Calendars for the iPhone come in all shapes and forms. There are elegant ones, unique ones and even multipurpose ones. But you don’t have to go for one of these extremes, especially if all you want is a simple calendar that gets the job done without costing much.
That’s why in this entry we take a look at two different iPhone calendar alternatives that are completely free and that provide slightly different takes on managing events for basic calendar users.
First, let’s take a look at Uptime.
If there is one thing that Uptime Calendar for iPhone has going for it, it’s that it is very simple, which can also be a bit of a issue for some users as well.
On its main view, Uptime Calendar shows you the current week at the top along with all its events taking on the rest of the screen, and sliding down the screen from any of the weekdays displays the month view.
The app’s settings can be accessed by sliding the screen upwards from anywhere other than the weekdays.

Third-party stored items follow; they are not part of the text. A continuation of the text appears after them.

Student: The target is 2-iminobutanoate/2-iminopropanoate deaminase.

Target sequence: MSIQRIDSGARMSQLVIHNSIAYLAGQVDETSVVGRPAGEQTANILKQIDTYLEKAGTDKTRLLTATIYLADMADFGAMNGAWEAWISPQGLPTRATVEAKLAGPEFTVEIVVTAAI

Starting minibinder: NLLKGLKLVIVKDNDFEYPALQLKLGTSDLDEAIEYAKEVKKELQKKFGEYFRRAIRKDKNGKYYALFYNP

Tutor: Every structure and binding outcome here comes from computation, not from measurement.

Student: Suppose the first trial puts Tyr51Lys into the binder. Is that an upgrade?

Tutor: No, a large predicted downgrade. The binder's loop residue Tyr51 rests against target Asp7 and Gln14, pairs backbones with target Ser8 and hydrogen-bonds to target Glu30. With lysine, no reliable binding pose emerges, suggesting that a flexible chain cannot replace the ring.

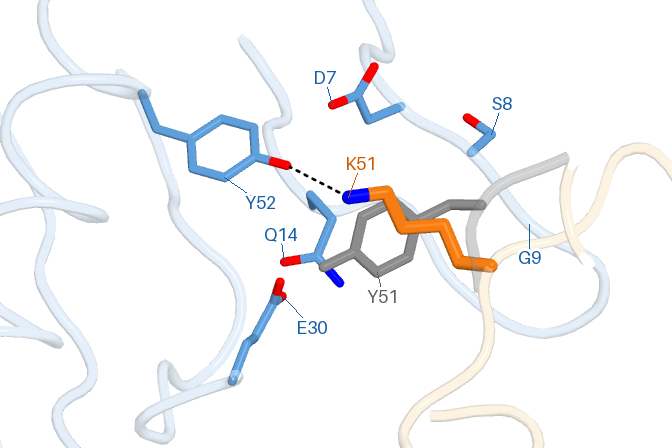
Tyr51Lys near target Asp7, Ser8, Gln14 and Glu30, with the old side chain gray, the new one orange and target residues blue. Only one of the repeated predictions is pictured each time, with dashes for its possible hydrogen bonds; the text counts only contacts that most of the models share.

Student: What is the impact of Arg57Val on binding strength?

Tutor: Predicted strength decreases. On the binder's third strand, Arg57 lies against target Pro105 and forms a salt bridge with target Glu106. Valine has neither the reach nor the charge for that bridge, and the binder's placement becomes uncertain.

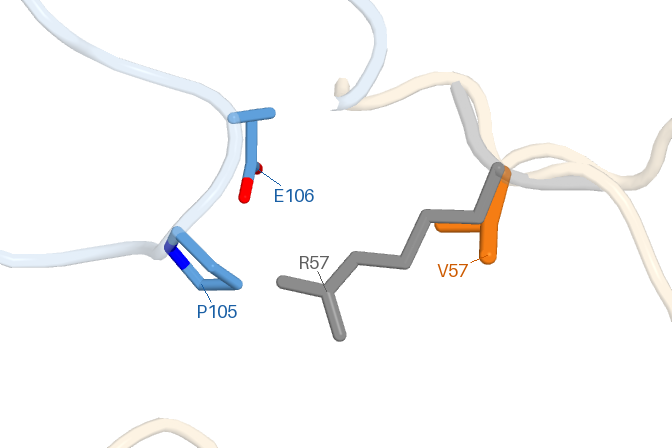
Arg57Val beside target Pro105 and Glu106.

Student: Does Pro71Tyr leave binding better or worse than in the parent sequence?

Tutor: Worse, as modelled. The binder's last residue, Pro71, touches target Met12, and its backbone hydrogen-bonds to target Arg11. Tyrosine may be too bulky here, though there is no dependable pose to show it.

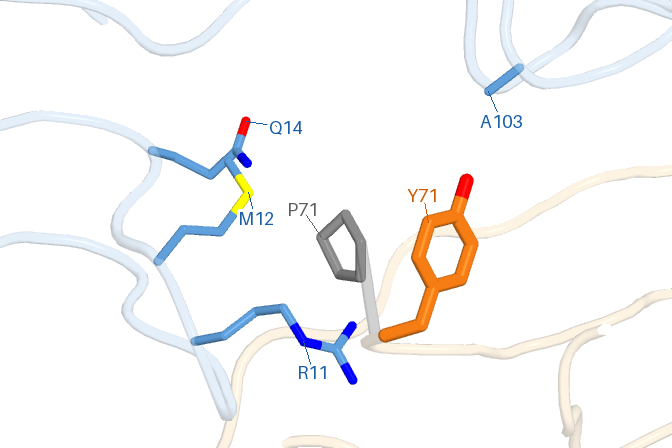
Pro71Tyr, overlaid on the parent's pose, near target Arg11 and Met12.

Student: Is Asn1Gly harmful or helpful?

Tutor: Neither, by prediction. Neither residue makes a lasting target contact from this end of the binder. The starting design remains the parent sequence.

As expected from a free, basic app, there are no other options you can tweak other than the calendars you want Uptime to display.
Not that more options are necessary for basic users though, since event creation (which you can access by swiping the app’s main screen down) does offer all the basic options you might look for.
In summary, while Uptime Calendar is definitely at the bottom end when it comes to functionality, it is very solid in its performance and provides a cleaner, less cluttered and more functional alternative to Apple’s own calendar app.
There are a couple of things that place Sunrise Calendar on an entirely different level when compared to our previous alternative. However, at the same time these important aspects have the potential to make or break this calendar app for some users.
To start, Sunrise Calendar takes a decidedly social approach to calendar events, urging you to integrate your Facebook, Google, Twitter, LinkedIn and iCloud accounts. On one hand, this can be tremendously helpful, since the app seamlessly integrates stuff such as appointments and birthdays into its calendar interface.
On the other hand though, this means giving Sunrise Calendar access to your credentials, which privacy-conscious users might not like to do.
Another potential drawback of Sunrise Calendar is that it won’t work unless you register or link your accounts to it, meaning you can’t use it as a standalone solution.
Once you are set and done though, Sunrise Calendar provides a much more thorough experience that will surely please more than just basic calendar users. Its two-week view is pretty convenient to start with and it also integrates weather and reminders seamlessly, providing you with a very handy overview of what your day will look like.
Options-wise, Sunrise Calendar also takes things a bit further by providing a few extra options, like Background Refresh, Notifications, Alerts and such.
As you can see, both these apps provide something different for anyone looking for a calendar app. But the good thing is, whether you need something very simple and easy to use or something more thorough and integrated, you’ll easily be covered by any of these free options.